• Problem: Find the string "minibinder" in the material. Copy every line that has it.

• Data shown:
____________

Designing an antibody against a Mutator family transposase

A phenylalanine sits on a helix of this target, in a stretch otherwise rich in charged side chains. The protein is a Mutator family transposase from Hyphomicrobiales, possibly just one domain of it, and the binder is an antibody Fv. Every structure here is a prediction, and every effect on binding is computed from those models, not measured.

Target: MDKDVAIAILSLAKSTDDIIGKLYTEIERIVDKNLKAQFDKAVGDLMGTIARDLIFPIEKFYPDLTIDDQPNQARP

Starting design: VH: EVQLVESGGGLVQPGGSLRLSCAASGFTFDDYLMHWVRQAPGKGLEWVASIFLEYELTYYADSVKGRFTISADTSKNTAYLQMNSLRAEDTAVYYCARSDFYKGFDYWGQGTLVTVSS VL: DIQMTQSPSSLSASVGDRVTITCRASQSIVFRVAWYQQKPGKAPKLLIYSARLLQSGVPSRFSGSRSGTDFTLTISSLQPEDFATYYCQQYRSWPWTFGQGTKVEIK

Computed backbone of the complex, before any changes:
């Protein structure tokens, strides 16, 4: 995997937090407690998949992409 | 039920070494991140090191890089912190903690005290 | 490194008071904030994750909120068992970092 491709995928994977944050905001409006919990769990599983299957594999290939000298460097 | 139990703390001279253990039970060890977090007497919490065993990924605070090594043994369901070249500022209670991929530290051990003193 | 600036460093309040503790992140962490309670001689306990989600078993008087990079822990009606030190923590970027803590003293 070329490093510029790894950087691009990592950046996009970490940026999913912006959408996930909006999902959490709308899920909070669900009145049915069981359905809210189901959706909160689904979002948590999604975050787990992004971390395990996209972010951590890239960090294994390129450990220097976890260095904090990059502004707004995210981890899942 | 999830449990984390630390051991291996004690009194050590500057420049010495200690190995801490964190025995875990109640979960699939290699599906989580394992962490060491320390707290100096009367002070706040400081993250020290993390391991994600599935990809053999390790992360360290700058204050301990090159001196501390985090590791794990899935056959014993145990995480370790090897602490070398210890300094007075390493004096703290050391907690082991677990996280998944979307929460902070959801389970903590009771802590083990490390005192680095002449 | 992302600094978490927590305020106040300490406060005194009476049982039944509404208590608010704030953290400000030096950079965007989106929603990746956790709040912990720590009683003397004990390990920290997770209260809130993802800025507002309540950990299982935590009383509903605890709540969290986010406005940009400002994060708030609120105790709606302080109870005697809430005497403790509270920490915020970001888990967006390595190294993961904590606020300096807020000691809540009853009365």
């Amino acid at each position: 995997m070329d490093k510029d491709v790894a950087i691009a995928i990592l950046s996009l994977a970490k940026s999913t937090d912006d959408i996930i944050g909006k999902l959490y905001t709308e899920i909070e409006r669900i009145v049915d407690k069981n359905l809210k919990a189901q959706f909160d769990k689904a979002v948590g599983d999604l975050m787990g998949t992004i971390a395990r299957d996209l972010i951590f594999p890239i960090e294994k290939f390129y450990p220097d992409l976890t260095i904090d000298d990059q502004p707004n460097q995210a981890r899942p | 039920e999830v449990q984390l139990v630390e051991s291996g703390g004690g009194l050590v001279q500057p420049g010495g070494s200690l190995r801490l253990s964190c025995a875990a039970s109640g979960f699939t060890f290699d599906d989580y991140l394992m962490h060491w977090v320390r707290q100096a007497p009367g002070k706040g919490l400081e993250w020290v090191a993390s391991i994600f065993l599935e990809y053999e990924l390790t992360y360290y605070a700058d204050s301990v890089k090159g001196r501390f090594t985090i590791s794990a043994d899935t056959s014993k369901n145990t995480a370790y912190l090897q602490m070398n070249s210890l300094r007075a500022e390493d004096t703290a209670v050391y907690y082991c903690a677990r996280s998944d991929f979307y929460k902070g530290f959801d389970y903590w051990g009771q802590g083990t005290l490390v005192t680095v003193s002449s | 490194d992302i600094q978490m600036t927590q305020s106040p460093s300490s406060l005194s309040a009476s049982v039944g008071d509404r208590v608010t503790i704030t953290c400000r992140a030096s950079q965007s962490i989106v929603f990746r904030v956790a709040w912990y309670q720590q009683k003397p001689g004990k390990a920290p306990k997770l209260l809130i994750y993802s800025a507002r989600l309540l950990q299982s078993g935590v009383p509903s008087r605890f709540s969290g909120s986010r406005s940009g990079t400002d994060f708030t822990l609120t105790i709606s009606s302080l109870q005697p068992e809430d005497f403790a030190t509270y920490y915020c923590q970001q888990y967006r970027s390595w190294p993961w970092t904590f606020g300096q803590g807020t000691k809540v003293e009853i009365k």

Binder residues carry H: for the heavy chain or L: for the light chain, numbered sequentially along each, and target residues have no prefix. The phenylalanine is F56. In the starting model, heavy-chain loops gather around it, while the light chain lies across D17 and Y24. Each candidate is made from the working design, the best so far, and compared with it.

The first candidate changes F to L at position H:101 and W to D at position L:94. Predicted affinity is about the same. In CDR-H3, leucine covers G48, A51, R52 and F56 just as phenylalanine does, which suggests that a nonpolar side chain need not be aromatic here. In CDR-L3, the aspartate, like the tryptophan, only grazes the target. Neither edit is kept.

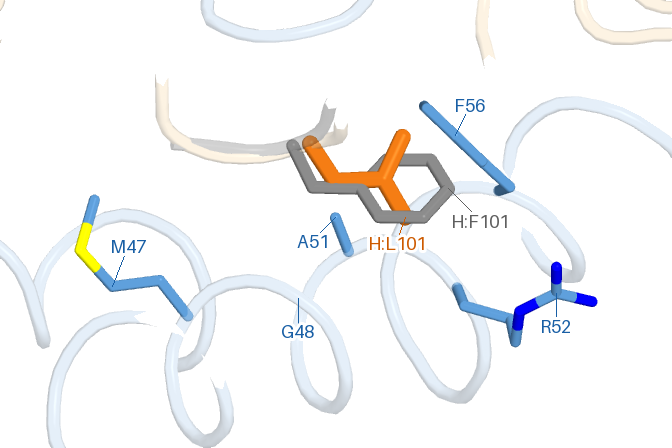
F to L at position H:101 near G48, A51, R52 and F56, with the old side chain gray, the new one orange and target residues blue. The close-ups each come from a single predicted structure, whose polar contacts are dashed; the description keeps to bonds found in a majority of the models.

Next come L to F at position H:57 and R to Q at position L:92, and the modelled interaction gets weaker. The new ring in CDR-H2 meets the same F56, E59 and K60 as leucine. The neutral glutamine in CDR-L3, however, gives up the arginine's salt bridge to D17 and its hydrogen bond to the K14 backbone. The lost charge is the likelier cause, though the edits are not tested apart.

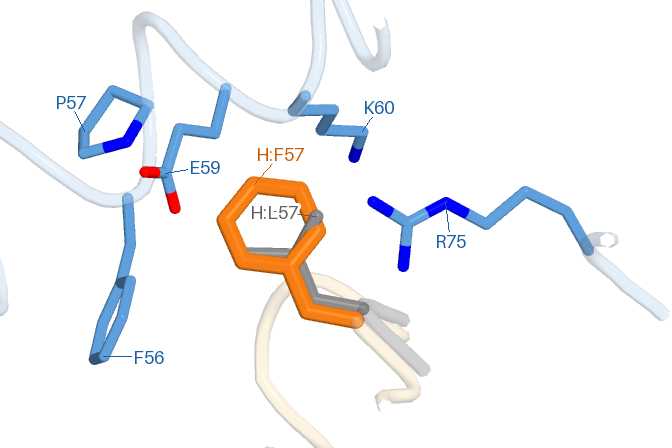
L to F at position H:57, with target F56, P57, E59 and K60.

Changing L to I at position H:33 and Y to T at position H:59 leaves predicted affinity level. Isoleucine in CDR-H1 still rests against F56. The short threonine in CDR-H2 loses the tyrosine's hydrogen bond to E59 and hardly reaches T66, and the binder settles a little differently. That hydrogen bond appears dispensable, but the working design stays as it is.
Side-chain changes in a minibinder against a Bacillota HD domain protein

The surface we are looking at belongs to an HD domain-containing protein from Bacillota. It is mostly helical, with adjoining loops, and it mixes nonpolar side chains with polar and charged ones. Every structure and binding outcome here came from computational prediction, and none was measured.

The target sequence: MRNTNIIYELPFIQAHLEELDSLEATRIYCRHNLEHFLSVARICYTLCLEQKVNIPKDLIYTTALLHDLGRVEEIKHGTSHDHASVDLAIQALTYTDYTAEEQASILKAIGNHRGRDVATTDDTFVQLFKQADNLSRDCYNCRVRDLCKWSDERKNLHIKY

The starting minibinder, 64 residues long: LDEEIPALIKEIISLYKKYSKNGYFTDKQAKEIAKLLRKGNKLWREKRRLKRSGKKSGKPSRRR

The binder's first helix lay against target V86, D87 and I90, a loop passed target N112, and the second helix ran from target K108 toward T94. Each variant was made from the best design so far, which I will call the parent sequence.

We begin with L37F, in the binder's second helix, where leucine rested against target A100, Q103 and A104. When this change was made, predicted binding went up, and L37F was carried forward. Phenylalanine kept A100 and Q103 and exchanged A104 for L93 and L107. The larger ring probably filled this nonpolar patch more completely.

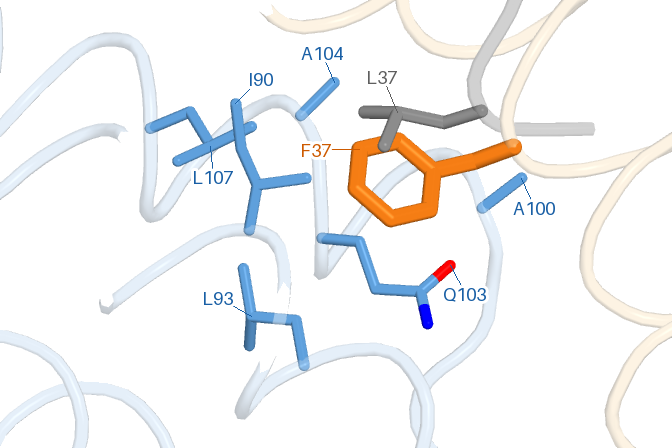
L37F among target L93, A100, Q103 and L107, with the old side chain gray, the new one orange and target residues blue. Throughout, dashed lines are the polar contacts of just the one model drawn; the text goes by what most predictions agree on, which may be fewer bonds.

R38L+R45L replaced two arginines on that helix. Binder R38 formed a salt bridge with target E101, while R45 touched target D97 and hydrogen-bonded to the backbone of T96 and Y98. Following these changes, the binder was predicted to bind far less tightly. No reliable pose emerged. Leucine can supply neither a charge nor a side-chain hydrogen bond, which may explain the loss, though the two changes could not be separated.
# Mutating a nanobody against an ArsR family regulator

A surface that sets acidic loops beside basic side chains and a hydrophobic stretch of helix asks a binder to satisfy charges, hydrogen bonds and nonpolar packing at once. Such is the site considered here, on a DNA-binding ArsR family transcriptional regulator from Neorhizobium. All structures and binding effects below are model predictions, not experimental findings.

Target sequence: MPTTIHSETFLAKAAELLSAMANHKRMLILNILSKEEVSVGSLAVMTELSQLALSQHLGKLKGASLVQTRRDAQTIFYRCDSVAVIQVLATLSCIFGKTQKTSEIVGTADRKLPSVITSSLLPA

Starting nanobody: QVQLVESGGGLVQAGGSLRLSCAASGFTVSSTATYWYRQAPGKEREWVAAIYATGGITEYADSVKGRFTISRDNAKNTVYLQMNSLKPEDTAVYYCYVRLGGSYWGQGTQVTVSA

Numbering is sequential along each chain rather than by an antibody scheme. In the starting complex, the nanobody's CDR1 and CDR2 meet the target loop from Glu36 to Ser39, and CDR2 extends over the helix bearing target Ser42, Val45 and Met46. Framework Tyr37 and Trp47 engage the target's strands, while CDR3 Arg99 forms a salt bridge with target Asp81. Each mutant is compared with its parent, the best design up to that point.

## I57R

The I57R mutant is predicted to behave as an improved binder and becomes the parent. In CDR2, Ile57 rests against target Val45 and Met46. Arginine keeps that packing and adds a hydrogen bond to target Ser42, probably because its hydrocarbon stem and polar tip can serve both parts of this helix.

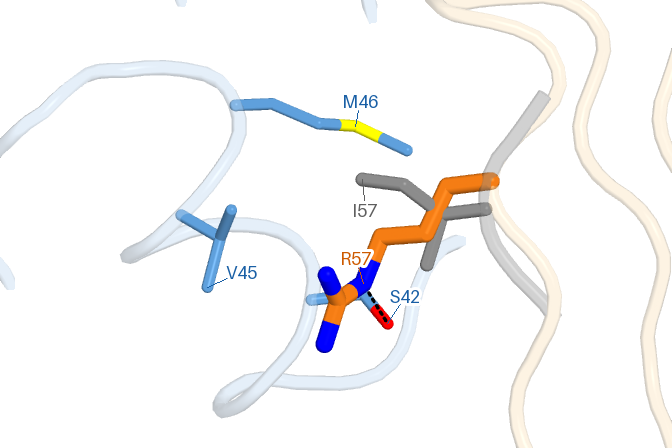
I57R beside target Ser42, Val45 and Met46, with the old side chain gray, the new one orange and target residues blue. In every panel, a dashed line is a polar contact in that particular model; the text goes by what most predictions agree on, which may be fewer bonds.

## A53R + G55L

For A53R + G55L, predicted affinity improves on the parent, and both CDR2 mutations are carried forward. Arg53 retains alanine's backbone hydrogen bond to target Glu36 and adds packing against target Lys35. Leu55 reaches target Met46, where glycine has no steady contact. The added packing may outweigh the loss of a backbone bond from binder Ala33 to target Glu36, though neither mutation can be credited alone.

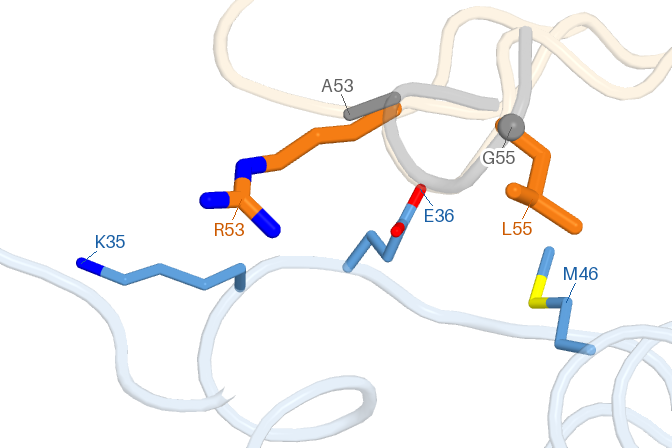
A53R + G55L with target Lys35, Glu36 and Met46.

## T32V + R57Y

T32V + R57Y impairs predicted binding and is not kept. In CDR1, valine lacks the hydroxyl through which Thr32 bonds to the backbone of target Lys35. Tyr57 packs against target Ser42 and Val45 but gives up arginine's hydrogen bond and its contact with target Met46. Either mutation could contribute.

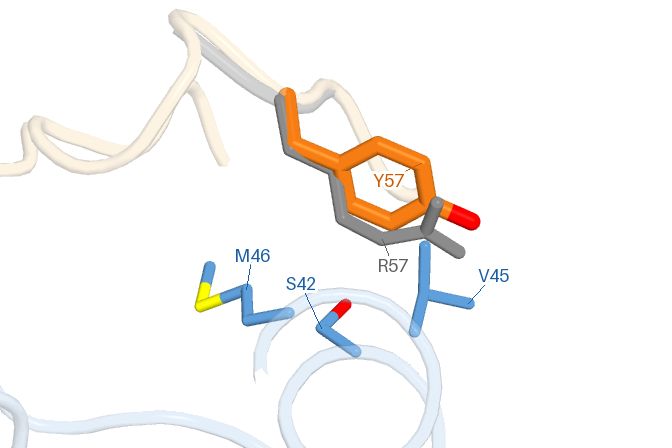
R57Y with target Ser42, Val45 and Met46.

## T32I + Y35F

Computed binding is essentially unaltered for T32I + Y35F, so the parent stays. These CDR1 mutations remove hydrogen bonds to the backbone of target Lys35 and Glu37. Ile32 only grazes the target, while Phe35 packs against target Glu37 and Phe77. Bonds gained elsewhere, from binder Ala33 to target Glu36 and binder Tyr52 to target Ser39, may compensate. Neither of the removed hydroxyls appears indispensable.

____________

• Reply to the exercise:
Side-chain changes in a minibinder against a Bacillota HD domain protein
The starting minibinder, 64 residues long: LDEEIPALIKEIISLYKKYSKNGYFTDKQAKEIAKLLRKGNKLWREKRRLKRSGKKSGKPSRRR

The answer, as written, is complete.